Le Canada a travaillé sans cesse à la création d'une convention mondiale efficace sur les POP. En mars 2000, le Canada est devenu le premier pays à s'engager financièrement (20 millions $) pour développer les capacités des pays en développement et des économies en transition à gérer les POP. Ce financement permettra à ces pays de trouver des produits de remplacement à l'utilisation de POP comme le DDT. Cet engagement a été bien reçu par le monde en développement et a permis à la séance finale de négociation de déboucher sur une entente visant à allouer de nouveaux fonds et fournir des appuis techniques aux pays en développement et aux économies en transition pour qu'ils puissent respecter leurs engagements de réduire et d'éliminer les POP.

L'initiative mondiale du PNUE complète un protocole antérieur sur les POP qui avait été élaboré par les pays membres de la Commission Économique des Nations Unies pour l'Europe, dont le Canada, les États-Unis et les pays de l'Europe de l'Est et de l'Ouest font partie. Le Canada a été le premier pays à ratifier ce protocole qui exige la stabilisation de seize POP.

Le Canada a également élaboré des plans d'action trilatéraux avec le Mexique et les États-Unis se rapportant au chlordane, au DDT et aux BPC dans le cadre de la Commission de coopération environnementale de l'Accord de libre-échange nordaméricain. Des plans d'action régionaux sont actuellement à l'étude pour futur développement pour le gamma-HCH ainsi que pour les dioxines, les furannes et l'hexachlorobenzène.

Une entente canadienne

Le Canada jouit d'une longue tradition de consultation en matière de gestion des substances toxiques en général et des POP en particulier. Le gouvernement fédéral a œuvré de concert avec les gouvernements des provinces et des territoires, des groupes autochtones, des groupes de défense de l'environnement et de la santé, des secteurs industriels comme les fabricants canadiens de produits chimiques et d'autres intervenants intéressés.

Action au niveau national

Le gouvernement du Canada fait figure de chef de file dans le domaine des réductions d'émissions au niveau national. Dans le cadre de la Politique de gestion des substances toxiques (PGST), les substances qui sont définies comme étant rémanentes, biocumulatives et provenant principalement d'activités anthropiques, sont appelées substances de la Voie 1. Ces substances sont visées pour être éliminées quasi totalement de l'environnement. Les douze substances visées par le projet de convention sur les POP sont actuellement gérées dans le cadre de la PGST. Pour plus de renseignements sur ces substances et sur la PGST, veuillez consulter la section Gestion des déchets sur le site Web d'Environnement Canada.

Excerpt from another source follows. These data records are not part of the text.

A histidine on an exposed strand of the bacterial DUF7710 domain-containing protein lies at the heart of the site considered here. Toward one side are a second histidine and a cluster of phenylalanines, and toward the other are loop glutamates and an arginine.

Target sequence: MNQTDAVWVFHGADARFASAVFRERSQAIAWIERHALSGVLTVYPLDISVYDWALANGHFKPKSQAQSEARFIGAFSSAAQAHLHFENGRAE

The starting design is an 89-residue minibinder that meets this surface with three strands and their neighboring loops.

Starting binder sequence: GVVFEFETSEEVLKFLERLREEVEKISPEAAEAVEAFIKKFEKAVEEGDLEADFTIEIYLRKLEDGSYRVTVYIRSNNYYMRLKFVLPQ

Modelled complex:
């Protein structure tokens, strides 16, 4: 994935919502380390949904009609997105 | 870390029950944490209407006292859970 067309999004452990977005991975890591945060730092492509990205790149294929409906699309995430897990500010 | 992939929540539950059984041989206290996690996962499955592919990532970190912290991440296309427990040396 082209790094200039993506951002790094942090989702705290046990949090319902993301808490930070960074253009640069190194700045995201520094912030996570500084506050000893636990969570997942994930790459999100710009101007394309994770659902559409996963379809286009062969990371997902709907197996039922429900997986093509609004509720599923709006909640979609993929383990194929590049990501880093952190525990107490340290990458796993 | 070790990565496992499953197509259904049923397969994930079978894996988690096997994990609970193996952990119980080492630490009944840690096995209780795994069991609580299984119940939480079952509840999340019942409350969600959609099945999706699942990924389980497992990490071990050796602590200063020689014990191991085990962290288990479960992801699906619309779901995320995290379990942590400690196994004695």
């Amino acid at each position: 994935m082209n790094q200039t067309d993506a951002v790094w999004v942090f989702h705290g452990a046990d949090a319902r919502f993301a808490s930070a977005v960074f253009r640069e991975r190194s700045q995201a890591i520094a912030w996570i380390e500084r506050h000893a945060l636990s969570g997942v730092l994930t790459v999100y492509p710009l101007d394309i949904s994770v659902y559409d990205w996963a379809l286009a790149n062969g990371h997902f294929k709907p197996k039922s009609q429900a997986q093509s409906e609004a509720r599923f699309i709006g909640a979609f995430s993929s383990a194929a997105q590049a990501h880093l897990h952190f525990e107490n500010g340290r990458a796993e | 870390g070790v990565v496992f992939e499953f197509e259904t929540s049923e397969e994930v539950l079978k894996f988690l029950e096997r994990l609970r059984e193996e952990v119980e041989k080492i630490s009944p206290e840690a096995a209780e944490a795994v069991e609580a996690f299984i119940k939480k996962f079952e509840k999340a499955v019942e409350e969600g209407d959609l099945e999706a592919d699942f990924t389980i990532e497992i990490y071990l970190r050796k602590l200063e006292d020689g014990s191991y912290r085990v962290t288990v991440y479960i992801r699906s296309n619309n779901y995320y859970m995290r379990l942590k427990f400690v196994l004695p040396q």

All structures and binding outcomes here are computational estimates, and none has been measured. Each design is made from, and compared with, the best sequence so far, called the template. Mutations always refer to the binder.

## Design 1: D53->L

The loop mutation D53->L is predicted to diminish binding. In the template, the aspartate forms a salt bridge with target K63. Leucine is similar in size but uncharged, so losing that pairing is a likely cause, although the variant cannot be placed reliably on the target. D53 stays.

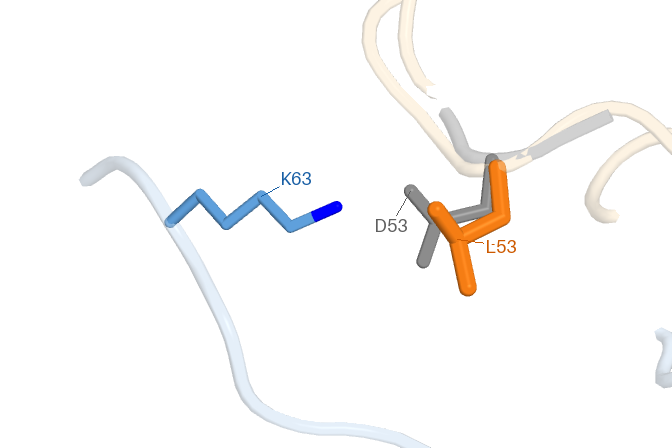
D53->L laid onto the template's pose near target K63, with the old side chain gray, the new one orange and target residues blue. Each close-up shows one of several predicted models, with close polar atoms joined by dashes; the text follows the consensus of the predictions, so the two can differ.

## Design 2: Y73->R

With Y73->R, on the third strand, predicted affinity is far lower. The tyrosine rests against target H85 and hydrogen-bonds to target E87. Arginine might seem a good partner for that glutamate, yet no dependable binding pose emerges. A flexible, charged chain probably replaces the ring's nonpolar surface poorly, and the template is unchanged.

La Loi canadienne sur la protection de l'environnement (LCPE), la Loi sur les produits antiparasitaires, la Loi sur les pêches et la Loi sur les produits dangereux constituent les éléments clés de la législation canadienne utilisés pour atteindre les objectifs décrits dans la PGST.

Par sa politique de gestion des substances toxiques, le Conseil canadien des ministres de l'environnement (CCME), au sein duquel sont représentés tous les gouvernements fédéral, provinciaux et territoriaux, identifie également la gestion et la réduction des substances toxiques dans l'environnement comme une priorité nationale. La politique du CCME appuie la coordination des initiatives gouvernementales en matière de gestion des substances toxiques, garantissant que la démarche complète le PGST et d'autres activités au niveau national.

Le processus des normes pancanadiennes offre un cadre de travail dans lequel le CCME dans son ensemble s'attache à traiter les questions clés de protection de l'environnement et de réduction des dangers posés à la santé qui demandent des normes environnementales communes à l'échelle du pays. En juin 2000, les ministres ont approuvé le principe des normes dans deux secteurs prioritaires émettant des dioxines et des furannes: l'incinération de bois salin et les chaudières côtières en brûlant.

Le Programme de lutte contre les contaminants dans le Nord a été créé en 1991 à la suite des études scientifiques qui avaient montré la présence de contaminants dans l'écosystème arctique. Ce programme vise à réduire et, si possible, éliminer les contaminants des aliments récoltés dans le Nord, tout en informant les particuliers et les collectivités pour qu'ils puissent prendre des décisions éclairées dans le domaine alimentaire.